*Task to carry out*
Copy nothing but the lines below running from the line containing "The binder laid" through the line containing "## Mutant 1: L13I", both end lines included.

[Source data]

※ ※ ※

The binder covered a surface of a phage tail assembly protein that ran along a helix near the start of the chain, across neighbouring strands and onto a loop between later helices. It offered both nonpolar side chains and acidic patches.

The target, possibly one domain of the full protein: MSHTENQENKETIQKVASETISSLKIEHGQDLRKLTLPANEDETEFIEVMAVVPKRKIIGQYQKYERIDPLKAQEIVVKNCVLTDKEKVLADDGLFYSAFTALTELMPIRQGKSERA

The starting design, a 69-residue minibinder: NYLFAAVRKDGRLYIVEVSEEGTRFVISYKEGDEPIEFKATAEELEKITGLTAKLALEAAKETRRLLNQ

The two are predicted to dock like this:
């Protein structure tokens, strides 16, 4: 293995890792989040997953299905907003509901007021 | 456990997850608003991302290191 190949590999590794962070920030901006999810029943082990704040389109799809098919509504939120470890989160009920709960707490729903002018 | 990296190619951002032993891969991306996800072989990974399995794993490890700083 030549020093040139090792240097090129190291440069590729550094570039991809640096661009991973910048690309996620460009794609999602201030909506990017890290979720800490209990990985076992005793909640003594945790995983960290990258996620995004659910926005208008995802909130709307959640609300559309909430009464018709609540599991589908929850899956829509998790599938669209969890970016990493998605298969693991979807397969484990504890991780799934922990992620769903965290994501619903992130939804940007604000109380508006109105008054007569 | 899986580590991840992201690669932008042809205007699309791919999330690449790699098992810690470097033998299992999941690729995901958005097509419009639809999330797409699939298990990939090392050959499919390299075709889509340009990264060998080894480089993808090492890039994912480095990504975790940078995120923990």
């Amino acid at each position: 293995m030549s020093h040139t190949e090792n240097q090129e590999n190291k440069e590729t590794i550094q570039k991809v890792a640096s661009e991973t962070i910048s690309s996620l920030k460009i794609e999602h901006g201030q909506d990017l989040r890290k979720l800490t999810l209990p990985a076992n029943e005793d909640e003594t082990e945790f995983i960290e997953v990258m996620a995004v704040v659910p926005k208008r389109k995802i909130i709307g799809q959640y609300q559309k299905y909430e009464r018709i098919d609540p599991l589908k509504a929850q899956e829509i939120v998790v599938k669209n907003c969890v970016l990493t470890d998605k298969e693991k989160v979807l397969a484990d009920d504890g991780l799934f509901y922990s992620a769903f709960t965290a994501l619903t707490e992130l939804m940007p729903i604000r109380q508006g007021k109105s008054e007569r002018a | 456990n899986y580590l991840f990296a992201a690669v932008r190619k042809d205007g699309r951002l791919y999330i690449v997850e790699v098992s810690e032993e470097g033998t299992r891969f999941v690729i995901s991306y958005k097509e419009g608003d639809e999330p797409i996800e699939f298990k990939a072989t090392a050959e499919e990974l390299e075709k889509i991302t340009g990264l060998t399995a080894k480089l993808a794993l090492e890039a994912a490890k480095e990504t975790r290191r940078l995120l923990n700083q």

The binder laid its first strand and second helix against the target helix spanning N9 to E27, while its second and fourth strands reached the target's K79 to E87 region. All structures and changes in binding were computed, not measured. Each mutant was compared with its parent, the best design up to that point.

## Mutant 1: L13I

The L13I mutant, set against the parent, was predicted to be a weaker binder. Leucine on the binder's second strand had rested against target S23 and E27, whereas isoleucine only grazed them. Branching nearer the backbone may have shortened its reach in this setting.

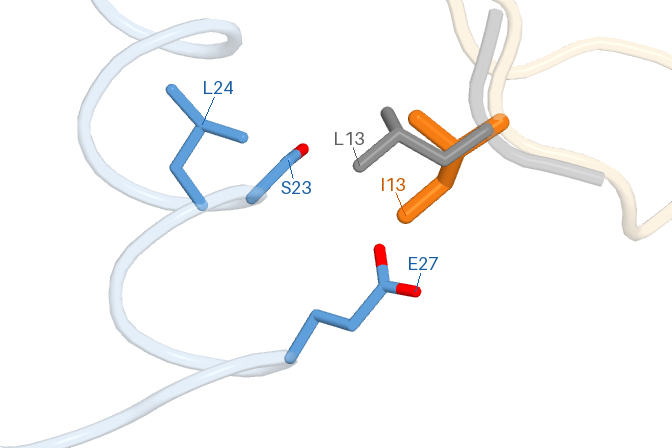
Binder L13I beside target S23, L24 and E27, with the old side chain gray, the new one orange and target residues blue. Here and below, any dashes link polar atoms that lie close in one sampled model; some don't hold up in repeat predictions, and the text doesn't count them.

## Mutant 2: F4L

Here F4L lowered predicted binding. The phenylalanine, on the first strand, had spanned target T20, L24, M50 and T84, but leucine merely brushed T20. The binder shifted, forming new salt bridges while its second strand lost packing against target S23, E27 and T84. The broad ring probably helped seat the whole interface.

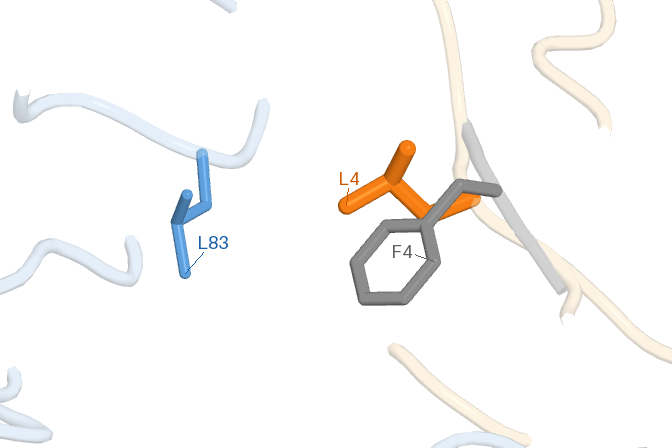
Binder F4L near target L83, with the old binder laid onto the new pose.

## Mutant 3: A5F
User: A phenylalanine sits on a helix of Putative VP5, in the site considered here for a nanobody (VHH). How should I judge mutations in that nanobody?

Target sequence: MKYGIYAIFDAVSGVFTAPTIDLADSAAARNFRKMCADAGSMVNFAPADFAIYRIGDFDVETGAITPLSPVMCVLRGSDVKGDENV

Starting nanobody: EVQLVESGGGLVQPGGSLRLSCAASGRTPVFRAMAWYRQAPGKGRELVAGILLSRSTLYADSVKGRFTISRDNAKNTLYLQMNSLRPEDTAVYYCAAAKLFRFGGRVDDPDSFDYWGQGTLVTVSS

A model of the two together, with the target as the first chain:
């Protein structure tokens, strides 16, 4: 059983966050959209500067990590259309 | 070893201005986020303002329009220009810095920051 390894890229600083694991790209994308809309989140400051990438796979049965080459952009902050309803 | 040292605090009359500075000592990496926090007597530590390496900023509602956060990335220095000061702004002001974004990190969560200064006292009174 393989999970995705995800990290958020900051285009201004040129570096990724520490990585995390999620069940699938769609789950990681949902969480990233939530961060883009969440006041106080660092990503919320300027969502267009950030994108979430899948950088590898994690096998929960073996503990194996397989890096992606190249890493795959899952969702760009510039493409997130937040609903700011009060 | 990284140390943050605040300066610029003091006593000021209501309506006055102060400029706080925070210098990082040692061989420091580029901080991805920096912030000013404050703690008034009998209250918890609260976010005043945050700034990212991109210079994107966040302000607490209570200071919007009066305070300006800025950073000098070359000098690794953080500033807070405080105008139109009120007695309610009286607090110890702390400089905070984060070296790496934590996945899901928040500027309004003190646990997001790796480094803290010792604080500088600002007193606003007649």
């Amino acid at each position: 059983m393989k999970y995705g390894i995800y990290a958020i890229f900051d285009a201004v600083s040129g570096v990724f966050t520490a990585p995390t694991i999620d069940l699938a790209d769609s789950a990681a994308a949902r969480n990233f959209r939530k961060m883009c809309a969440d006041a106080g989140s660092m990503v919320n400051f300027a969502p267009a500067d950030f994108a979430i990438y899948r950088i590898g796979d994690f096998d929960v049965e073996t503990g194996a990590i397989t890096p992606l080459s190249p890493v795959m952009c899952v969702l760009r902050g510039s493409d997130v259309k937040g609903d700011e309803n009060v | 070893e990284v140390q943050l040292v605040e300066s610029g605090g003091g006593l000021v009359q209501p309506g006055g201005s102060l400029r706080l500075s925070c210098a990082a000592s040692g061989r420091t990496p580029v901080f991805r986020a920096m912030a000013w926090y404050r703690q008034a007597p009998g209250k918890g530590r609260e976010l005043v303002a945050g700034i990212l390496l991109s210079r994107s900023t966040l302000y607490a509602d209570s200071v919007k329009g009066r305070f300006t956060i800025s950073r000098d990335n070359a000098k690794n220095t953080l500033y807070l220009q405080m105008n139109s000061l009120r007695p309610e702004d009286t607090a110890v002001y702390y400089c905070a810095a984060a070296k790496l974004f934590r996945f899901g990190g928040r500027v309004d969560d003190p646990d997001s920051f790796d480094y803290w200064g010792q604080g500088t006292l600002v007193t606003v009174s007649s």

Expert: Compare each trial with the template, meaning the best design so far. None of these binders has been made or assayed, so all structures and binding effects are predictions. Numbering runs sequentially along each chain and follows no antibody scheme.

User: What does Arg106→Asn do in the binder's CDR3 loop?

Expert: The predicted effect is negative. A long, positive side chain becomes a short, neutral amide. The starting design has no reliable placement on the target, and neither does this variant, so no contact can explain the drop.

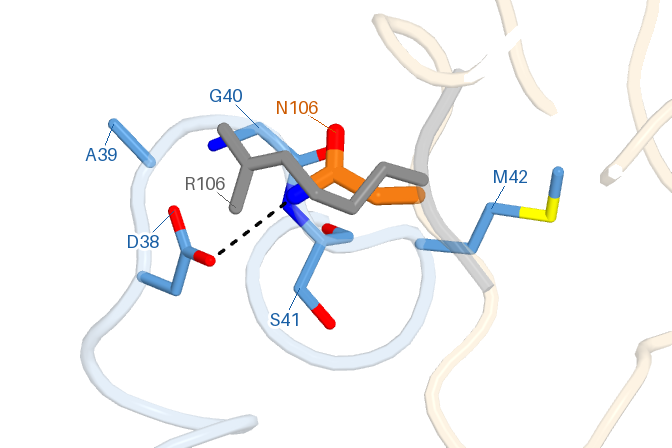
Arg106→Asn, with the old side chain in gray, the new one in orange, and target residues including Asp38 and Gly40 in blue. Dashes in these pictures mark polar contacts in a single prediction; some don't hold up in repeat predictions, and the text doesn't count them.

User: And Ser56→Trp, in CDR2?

※ ※ ※

*Task answer*
The binder laid its first strand and second helix against the target helix spanning N9 to E27, while its second and fourth strands reached the target's K79 to E87 region. All structures and changes in binding were computed, not measured. Each mutant was compared with its parent, the best design up to that point.

## Mutant 1: L13I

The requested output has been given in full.